>>>>

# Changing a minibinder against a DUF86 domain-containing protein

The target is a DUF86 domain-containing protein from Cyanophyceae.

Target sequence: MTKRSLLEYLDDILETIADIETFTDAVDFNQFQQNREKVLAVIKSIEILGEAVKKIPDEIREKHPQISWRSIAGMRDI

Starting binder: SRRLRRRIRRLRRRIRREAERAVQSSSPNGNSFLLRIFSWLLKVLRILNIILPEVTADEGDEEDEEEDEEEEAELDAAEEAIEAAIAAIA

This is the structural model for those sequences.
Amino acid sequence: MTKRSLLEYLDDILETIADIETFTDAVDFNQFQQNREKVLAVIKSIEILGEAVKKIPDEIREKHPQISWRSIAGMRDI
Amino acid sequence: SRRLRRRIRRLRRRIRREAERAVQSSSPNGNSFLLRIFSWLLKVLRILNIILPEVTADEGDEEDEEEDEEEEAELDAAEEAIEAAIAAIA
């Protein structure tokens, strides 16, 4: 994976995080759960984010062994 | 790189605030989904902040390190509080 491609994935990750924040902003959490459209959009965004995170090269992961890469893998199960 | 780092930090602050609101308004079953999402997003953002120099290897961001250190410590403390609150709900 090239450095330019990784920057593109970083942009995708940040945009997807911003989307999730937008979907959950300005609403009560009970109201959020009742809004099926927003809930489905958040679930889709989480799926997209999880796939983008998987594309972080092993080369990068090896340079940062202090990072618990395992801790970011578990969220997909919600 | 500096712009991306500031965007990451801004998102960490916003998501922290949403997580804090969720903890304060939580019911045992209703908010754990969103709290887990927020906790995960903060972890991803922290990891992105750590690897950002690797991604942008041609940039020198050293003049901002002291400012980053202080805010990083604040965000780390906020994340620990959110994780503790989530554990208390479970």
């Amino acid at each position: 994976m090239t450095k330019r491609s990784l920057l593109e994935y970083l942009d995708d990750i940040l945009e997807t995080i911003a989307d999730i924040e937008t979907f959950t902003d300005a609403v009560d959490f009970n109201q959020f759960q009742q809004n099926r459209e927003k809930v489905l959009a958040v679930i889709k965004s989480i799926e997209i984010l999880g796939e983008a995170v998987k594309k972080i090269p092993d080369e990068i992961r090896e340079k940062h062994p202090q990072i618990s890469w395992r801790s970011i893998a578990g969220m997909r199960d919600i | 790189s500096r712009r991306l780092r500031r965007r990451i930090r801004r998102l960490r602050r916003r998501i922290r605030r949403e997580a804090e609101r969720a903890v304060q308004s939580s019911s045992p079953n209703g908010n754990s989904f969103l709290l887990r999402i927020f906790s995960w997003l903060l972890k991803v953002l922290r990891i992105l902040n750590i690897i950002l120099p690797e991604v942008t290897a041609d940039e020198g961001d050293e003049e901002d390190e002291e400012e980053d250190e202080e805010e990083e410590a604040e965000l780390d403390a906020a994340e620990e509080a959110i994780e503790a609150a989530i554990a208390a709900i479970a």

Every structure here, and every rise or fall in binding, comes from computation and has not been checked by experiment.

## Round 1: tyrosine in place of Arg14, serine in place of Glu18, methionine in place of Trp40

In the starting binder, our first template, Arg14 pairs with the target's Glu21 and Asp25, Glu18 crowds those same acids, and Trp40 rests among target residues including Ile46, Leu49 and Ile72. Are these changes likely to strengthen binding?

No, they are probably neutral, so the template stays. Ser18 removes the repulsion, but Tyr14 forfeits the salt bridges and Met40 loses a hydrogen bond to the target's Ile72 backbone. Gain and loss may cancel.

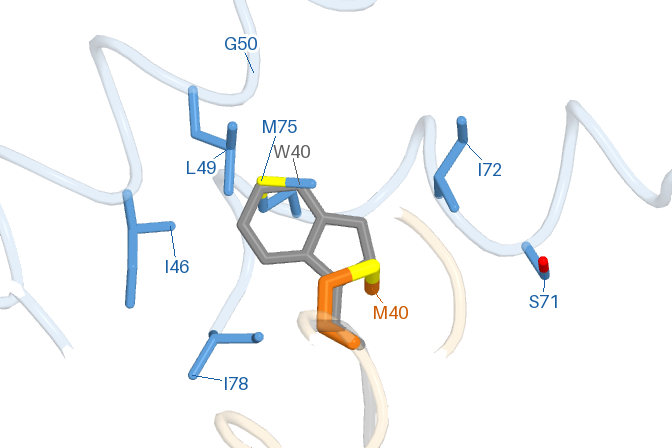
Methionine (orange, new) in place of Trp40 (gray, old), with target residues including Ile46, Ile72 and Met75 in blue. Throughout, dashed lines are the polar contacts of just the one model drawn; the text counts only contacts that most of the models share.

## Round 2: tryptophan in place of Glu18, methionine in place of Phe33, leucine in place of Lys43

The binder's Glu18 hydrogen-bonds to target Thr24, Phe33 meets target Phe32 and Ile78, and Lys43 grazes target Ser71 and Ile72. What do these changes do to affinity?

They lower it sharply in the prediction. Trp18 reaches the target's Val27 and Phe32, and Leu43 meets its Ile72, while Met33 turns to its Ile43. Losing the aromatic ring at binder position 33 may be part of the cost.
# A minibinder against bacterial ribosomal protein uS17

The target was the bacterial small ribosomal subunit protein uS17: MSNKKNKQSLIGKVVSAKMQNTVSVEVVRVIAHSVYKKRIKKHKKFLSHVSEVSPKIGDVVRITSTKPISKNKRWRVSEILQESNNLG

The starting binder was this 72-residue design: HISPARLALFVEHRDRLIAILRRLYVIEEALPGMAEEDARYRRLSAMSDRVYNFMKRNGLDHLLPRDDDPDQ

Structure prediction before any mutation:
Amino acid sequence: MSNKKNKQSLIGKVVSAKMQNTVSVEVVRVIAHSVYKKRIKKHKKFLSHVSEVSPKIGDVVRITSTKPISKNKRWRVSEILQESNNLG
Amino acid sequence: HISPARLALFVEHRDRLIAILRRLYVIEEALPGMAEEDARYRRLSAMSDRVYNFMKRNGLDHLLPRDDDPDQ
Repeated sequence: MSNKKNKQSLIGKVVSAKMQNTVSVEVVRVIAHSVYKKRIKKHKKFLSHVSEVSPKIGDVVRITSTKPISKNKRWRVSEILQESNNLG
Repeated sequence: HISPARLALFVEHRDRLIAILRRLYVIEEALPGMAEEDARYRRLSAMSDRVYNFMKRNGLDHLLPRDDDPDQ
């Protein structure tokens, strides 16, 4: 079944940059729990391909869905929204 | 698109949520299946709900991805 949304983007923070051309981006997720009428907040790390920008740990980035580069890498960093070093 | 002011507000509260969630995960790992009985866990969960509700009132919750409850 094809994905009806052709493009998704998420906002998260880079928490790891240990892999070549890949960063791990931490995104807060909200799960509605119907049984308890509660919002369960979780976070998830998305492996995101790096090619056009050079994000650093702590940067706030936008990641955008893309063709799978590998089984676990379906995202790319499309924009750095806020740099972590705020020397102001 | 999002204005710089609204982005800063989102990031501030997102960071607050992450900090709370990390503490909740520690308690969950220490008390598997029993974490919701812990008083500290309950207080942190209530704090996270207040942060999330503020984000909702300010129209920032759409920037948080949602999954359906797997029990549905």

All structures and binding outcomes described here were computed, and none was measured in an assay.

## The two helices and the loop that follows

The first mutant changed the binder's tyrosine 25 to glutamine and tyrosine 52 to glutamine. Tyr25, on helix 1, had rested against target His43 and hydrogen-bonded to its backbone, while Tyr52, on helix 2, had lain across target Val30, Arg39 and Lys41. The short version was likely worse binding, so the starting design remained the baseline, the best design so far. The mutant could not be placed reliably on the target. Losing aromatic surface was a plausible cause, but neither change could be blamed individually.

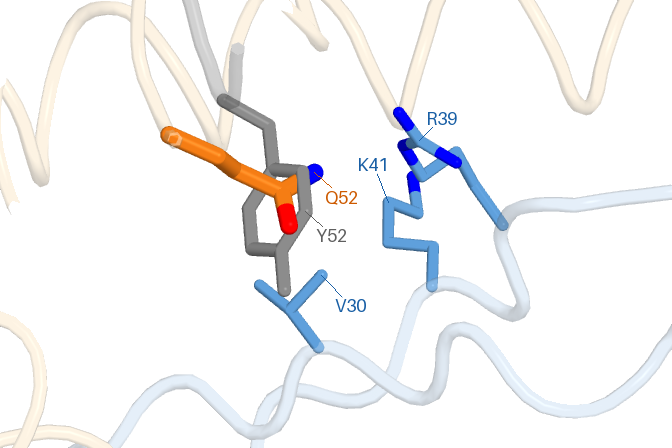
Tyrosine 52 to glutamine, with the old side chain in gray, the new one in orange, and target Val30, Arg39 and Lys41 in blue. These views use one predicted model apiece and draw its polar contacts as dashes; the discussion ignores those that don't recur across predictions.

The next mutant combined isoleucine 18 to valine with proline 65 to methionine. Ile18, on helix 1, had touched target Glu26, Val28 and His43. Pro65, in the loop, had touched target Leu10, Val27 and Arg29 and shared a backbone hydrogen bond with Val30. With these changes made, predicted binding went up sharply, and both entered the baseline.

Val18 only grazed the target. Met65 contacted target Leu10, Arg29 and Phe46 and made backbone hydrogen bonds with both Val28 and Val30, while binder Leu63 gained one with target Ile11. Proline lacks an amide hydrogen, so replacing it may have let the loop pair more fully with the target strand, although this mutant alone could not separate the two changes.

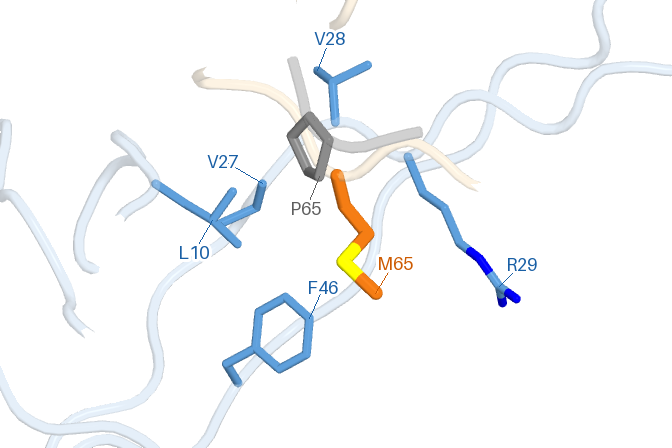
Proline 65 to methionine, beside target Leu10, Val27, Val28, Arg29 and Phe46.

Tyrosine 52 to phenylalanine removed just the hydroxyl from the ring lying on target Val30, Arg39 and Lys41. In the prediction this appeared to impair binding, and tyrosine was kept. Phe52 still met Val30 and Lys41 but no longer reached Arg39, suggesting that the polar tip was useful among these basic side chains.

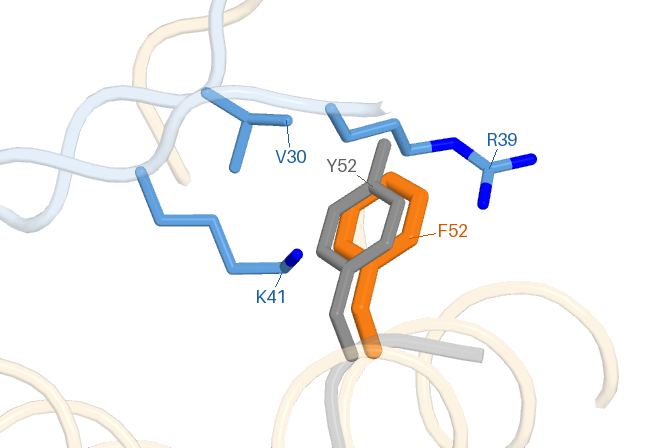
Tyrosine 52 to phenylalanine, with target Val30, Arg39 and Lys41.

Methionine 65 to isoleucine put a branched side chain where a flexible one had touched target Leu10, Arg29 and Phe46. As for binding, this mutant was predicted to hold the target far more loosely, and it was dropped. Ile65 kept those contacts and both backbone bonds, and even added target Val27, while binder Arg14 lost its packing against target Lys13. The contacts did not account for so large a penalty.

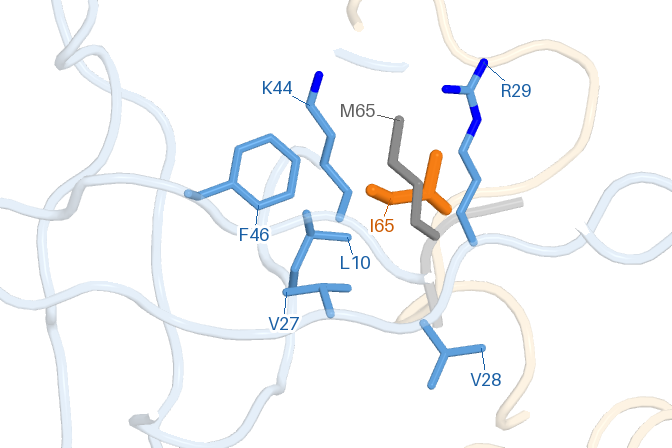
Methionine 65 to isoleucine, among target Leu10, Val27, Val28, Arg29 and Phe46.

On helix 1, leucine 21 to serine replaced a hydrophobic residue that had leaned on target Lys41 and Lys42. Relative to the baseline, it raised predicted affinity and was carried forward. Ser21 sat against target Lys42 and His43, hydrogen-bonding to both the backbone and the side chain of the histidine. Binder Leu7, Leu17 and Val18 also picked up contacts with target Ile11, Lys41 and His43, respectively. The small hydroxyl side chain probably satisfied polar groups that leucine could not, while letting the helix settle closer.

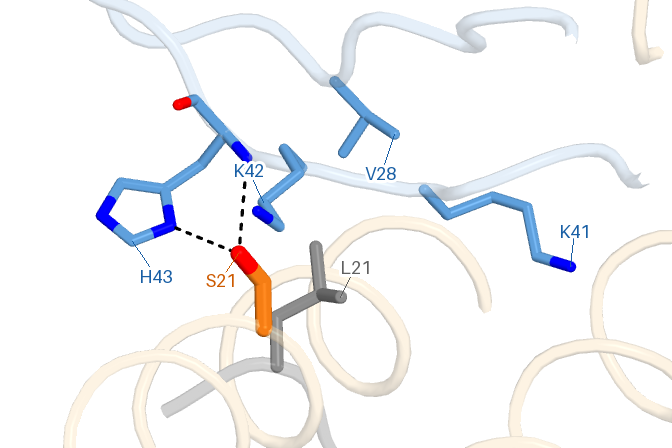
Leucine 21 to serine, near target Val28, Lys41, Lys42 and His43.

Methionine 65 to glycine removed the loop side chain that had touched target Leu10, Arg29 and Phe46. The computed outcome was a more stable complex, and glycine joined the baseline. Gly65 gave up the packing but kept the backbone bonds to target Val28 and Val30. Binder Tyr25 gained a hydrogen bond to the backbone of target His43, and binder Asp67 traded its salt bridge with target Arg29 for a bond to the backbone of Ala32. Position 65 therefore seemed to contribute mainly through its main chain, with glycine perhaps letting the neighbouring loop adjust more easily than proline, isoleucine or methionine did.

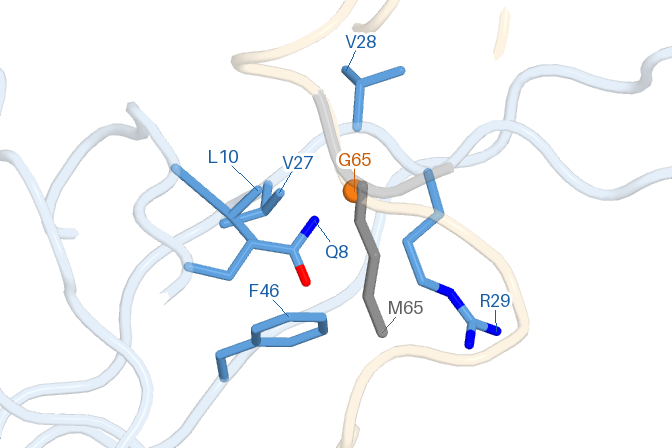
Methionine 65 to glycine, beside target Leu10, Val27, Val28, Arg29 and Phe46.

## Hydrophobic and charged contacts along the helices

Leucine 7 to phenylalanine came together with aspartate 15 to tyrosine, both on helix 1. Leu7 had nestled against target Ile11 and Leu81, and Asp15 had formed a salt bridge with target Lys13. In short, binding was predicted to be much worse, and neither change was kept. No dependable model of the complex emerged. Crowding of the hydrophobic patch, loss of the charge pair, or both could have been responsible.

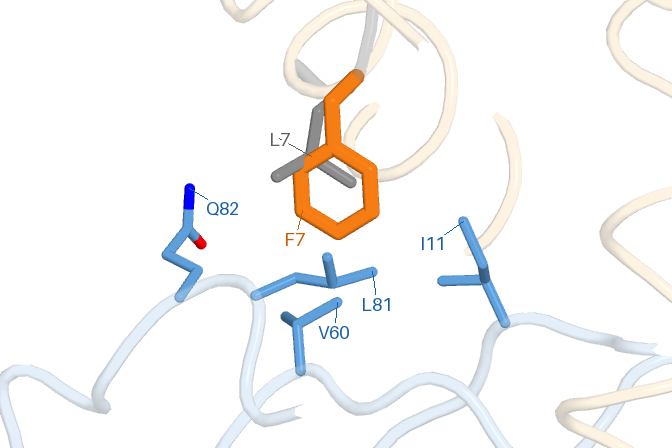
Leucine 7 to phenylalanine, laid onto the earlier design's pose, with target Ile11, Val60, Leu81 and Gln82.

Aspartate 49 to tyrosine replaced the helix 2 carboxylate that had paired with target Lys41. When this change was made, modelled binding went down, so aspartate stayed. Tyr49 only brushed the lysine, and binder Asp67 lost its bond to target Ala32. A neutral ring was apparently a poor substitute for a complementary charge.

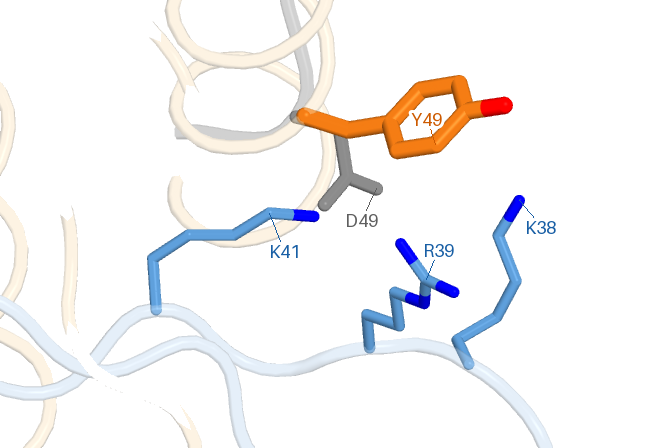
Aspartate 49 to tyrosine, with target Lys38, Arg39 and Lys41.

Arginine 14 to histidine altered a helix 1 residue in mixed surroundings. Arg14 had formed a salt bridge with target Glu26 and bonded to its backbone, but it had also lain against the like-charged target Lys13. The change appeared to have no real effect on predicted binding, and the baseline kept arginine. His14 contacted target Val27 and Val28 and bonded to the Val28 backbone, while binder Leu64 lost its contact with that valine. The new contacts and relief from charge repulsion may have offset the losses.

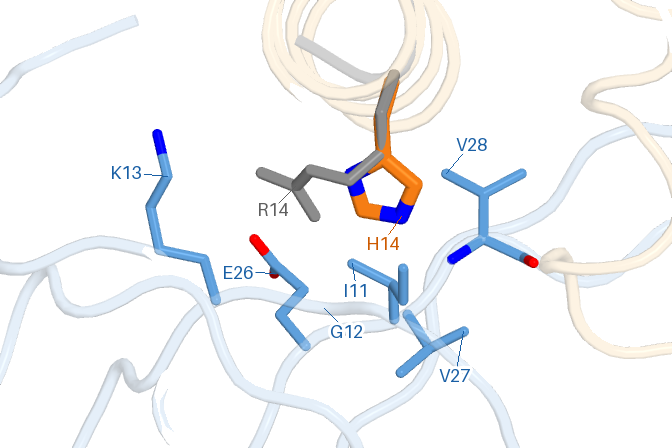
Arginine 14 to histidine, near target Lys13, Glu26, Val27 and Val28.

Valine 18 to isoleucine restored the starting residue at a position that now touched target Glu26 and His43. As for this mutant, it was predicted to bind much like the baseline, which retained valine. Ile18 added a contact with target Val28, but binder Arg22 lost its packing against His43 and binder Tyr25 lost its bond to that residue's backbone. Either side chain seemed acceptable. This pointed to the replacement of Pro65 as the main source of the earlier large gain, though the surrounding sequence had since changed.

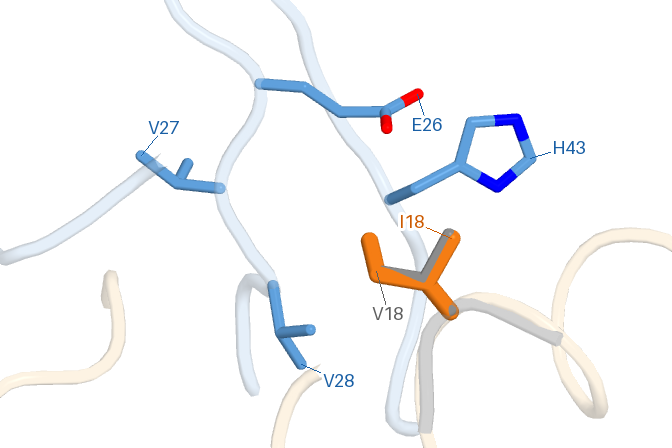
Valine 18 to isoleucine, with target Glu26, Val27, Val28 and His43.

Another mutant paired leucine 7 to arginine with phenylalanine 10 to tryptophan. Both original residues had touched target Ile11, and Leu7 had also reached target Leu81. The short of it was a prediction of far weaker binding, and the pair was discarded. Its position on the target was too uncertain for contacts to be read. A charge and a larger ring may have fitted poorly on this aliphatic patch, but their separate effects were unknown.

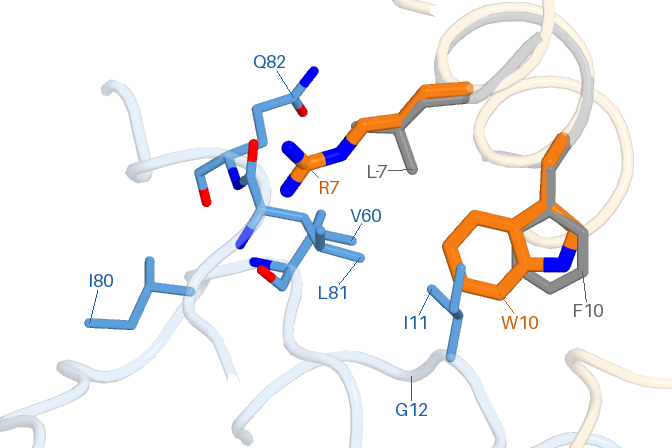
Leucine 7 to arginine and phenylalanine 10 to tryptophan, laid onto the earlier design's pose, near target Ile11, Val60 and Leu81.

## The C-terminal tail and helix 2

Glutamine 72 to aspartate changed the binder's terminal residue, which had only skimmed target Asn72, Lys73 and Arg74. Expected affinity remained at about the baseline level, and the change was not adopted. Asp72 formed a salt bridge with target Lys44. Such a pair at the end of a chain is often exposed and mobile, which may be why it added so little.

<<<<

[Task goal] Please count how many lines of the material above include the string "orange", then give that number alone.

[Written answer] 2